2. 希望年収は根拠とセットで。 「今より100万上げたい」ではなく「同職種・同規模のレンジがこの水準で、自分は担当範囲がここまで広い」と組み立てる。Findyの年収予測やスカウトの提示レンジが根拠に使えます。
3. 交渉が動くのは内定「前」。 オファーレターが出た後の金額はほぼ動きません。条件のすり合わせは最終面接の前後、意向確認のタイミングで起きています。
4. 現年収は盛らない。 源泉徴収票の提出を求められる会社は珍しくない。数字が食い違えば、条件の再提示どころか内定自体が危うくなります。
5. エージェントの利害は基本的に一致している。 報酬が年収×30〜35%である以上、あなたの年収が上がれば取り分も増える。交渉は積極的に頼っていい。ただし「決めてほしい」圧も同じ構造から生まれます。僕もJACリクルートメントで承諾を迷っていたとき、カフェまで来て押し込まれました。担当者自体はとても良かったのですが、あの局面だけは自分で時間を取るべきだった。

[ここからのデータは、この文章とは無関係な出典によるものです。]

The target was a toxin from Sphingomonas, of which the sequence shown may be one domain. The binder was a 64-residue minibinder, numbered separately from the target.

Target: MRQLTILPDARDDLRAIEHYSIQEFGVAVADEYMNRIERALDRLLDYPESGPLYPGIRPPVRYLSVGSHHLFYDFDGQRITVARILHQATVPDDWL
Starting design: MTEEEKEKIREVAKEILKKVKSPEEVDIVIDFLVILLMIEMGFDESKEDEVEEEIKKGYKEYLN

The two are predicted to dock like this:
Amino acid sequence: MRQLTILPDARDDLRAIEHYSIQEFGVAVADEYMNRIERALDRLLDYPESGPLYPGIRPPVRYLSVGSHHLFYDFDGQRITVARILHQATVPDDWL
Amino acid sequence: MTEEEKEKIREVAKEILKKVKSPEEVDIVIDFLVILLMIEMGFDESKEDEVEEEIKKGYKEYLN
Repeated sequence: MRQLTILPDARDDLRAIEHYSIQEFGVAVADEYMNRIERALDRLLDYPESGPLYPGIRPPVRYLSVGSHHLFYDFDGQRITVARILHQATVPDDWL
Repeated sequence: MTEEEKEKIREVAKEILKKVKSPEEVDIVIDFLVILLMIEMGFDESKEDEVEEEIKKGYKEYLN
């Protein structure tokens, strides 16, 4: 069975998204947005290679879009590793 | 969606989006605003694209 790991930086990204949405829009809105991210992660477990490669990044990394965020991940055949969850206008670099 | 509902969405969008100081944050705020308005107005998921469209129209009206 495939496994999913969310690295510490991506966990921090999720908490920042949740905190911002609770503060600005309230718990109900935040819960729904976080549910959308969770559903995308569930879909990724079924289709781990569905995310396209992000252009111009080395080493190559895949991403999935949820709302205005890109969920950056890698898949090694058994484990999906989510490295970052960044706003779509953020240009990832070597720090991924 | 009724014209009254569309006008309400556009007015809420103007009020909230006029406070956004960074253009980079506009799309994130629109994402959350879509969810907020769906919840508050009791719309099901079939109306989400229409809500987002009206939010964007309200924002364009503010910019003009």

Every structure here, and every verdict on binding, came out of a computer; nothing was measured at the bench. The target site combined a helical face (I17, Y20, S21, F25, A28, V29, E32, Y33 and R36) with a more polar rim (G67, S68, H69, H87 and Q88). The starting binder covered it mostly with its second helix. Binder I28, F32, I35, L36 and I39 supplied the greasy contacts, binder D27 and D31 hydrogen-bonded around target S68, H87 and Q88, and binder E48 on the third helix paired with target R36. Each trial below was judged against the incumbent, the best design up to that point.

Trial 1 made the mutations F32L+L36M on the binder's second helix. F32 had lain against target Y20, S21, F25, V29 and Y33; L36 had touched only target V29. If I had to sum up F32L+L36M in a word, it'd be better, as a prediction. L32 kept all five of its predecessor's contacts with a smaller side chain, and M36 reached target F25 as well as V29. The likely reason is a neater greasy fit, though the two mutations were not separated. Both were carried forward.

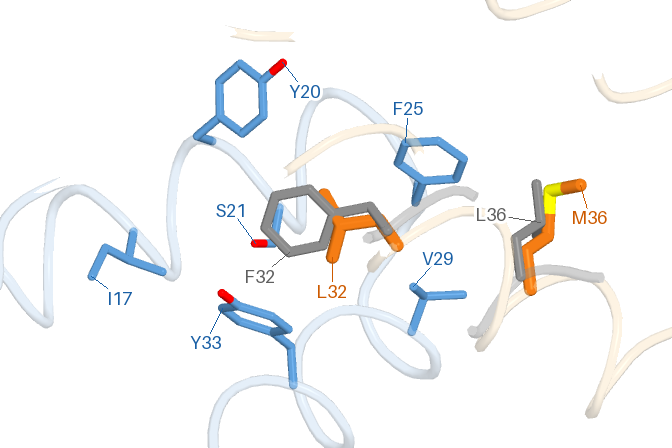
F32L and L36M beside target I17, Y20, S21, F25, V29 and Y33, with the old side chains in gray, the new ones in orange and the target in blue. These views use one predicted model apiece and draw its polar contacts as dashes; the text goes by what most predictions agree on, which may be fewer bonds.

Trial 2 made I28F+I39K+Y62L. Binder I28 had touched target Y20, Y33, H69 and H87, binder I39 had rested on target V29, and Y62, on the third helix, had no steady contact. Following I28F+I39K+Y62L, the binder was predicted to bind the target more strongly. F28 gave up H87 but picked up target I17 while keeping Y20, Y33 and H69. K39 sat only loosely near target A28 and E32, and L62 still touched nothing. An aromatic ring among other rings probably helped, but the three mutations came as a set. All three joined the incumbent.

年収800万円を超えたあたりから、エージェントの顔ぶれも扱いも変わります。その水準の話は年収1000万超えたら転職エージェントが変わるに書きました。
まとめ
- ▸41社の比較表で選べないのは、軸ではなく在庫が並んでいるから
- ▸特化型と総合型の違いは、詳しさの程度ではなく組織の切り方と、非公開求人が非公開になる理由
- ▸特化型は経験者の条件アップに強く未経験には薄い(レバテックの「実務経験が浅い方OK」は0.6%)。総合型はエリアと職種変更に強く、技術要件の解像度では劣る
- ▸スカウト型は転職する気がなくても、市場価値の計測装置として使える
- ▸登録は3〜4社まで。応募先の一覧は自分で管理する
- ▸どのサービスを選ぶかより、面談に何を持っていくかのほうが結果を変える
最後の一行が、5回転職して一番強く思っていることです。僕は1回目の転職で職務経歴書を作らずにエージェントへ行って、その代償を払いました。登録は5分で終わりますが、面談までの数日で書類をどこまで仕上げられるかが、そのあとの数ヶ月を決めます。